70 % de chirurgie ambulatoire en 2022, est-ce un objectif réaliste ?

Oui, le poten­tiel de développe­ment de la chirurgie ambu­la­toire en France est tout à fait à ce niveau. Cer­tains pays comme les USA ou encore le Roy­aume-Uni atteignent déjà des taux supérieurs à 70 %. Mais les bons moyens pour y par­venir doivent être util­isés.

Actuelle­ment, au niveau nation­al et pour l’ensemble des spé­cial­ités, 55,9 % de la chirurgie se fait en ambu­la­toire. Pour attein­dre les 70 %, il faut aug­menter d’i­ci 2022 ce taux de 14 %, à savoir une crois­sance annuelle de 2,9 points. Mais il sem­ble qu’il y ait un cer­tain ralen­tisse­ment dans la pro­gres­sion de la chirurgie ambu­la­toire en France, ce que l’AFCA avait prévu. À par­tir d’un taux de 40–50 %, la chirurgie ambu­la­toire, qui se fait encore trop sou­vent « sur un coin de table » dans cer­tains hôpi­taux, ne peut plus se dévelop­per à un rythme soutenu sans action­ner cer­tains leviers.
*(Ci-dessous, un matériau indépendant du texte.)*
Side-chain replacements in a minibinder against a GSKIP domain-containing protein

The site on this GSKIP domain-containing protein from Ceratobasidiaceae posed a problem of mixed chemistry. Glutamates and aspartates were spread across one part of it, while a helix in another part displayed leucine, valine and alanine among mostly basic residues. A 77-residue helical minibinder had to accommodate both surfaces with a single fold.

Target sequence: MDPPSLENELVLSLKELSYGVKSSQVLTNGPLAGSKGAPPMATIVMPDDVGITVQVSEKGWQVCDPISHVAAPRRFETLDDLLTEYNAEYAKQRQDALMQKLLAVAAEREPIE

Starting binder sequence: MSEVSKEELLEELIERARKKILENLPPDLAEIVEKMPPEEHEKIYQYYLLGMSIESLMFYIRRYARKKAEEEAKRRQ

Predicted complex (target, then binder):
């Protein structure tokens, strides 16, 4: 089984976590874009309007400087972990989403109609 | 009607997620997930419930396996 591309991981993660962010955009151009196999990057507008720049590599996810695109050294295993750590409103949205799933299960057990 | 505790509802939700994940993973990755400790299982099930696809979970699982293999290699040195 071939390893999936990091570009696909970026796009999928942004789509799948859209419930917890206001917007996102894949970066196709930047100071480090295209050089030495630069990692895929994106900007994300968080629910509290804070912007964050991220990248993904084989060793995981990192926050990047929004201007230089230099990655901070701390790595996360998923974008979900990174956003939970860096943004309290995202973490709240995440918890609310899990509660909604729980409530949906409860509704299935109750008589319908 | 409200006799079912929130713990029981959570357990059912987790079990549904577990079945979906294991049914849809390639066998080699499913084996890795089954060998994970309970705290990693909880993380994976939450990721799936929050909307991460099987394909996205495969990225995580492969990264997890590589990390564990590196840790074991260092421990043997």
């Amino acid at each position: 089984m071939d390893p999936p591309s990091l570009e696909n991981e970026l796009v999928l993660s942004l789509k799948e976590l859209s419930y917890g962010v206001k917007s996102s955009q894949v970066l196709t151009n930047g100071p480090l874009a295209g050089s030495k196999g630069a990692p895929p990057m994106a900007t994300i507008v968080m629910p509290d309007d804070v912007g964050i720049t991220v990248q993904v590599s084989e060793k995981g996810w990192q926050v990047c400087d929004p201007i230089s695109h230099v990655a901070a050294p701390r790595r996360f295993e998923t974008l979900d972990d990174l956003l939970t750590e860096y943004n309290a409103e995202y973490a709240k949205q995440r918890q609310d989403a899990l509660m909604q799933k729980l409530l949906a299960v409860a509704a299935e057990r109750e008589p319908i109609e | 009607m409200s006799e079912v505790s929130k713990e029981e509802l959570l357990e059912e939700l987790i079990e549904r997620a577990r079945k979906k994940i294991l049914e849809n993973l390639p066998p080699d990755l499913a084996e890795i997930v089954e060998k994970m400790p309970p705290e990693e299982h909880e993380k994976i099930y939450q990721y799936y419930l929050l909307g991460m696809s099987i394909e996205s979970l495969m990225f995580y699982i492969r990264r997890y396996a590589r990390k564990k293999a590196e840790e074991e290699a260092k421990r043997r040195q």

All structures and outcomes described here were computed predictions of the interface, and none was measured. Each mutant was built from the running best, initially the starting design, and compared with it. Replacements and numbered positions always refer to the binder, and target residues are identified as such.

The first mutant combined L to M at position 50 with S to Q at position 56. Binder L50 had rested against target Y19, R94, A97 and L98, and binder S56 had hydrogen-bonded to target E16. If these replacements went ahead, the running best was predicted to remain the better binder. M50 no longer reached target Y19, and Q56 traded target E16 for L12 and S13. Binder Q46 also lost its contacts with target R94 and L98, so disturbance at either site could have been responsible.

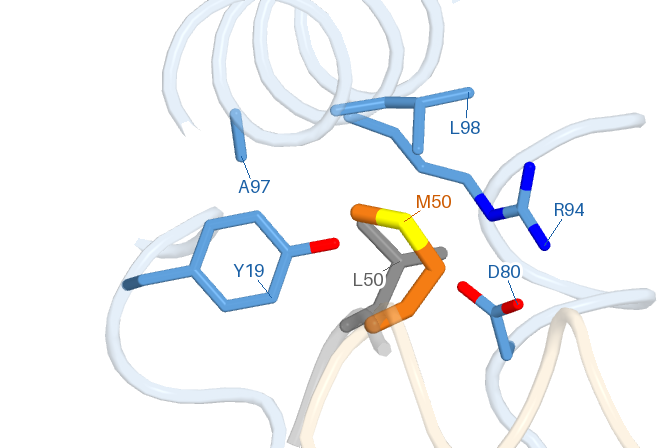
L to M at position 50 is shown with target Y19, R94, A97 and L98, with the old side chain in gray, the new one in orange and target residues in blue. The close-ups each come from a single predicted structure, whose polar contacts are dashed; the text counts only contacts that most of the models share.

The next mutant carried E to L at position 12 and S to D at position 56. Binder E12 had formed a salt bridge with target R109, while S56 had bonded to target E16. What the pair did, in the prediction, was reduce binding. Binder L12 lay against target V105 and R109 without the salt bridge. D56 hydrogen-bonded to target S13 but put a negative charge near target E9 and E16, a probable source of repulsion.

Quels seraient les leviers principaux pour accélérer le processus ?

Pour y arriv­er il faut une réelle volon­té poli­tique accom­pa­g­née de finance­ments pour créer de réelles unités de chirurgie ambu­la­toire avec des blocs dédiés, une réor­gan­i­sa­tion spa­tiale en fonc­tion des secteurs d’activité et des flux, l’achat de matériel et la for­ma­tion des pro­fes­sion­nels à la Réha­bil­i­ta­tion améliorée après chirurgie (RAAC) et à la ges­tion des risques postopéra­toires. Tout ceci se fait déjà dans beau­coup d’établissements, grâce à l’engagement des direc­tions, des chirurgiens, des équipes et des pro­fes­sion­nels de san­té de ville qui y croient, mais cette évo­lu­tion manque toute­fois d’homogénéité, et d’une impul­sion insti­tu­tion­nelle.

Que propose l’AFCA pour soutenir l’ambulatoire ?

Nous mis­ons beau­coup sur les échanges aux niveaux nation­al et inter­na­tion­al. Chaque année lors de notre con­grès annuel, nous remet­tons trois prix pour des séjours dans des unités ambu­la­toires d‘hôpitaux européens. Cela fait réa­gir les étu­di­ants français, sur la per­ti­nence de ce que l’on fait. Par ailleurs, l’AFCA va pub­li­er d’ici la fin de l’année une liste d’unités de chirurgie ambu­la­toire label­lisées AFCA, qui seront des ter­rains de stage et de for­ma­tion pour les étu­di­ants. L’AFCA a aus­si créé un DIU avec les fac­ultés de médecine de Bor­deaux, Paris et Tours sur la chirurgie ambu­la­toire et elle par­ticipe aus­si aux travaux du min­istère, de la CNAM, de l’ANAP et de la HAS, pour faire avancer les dossiers.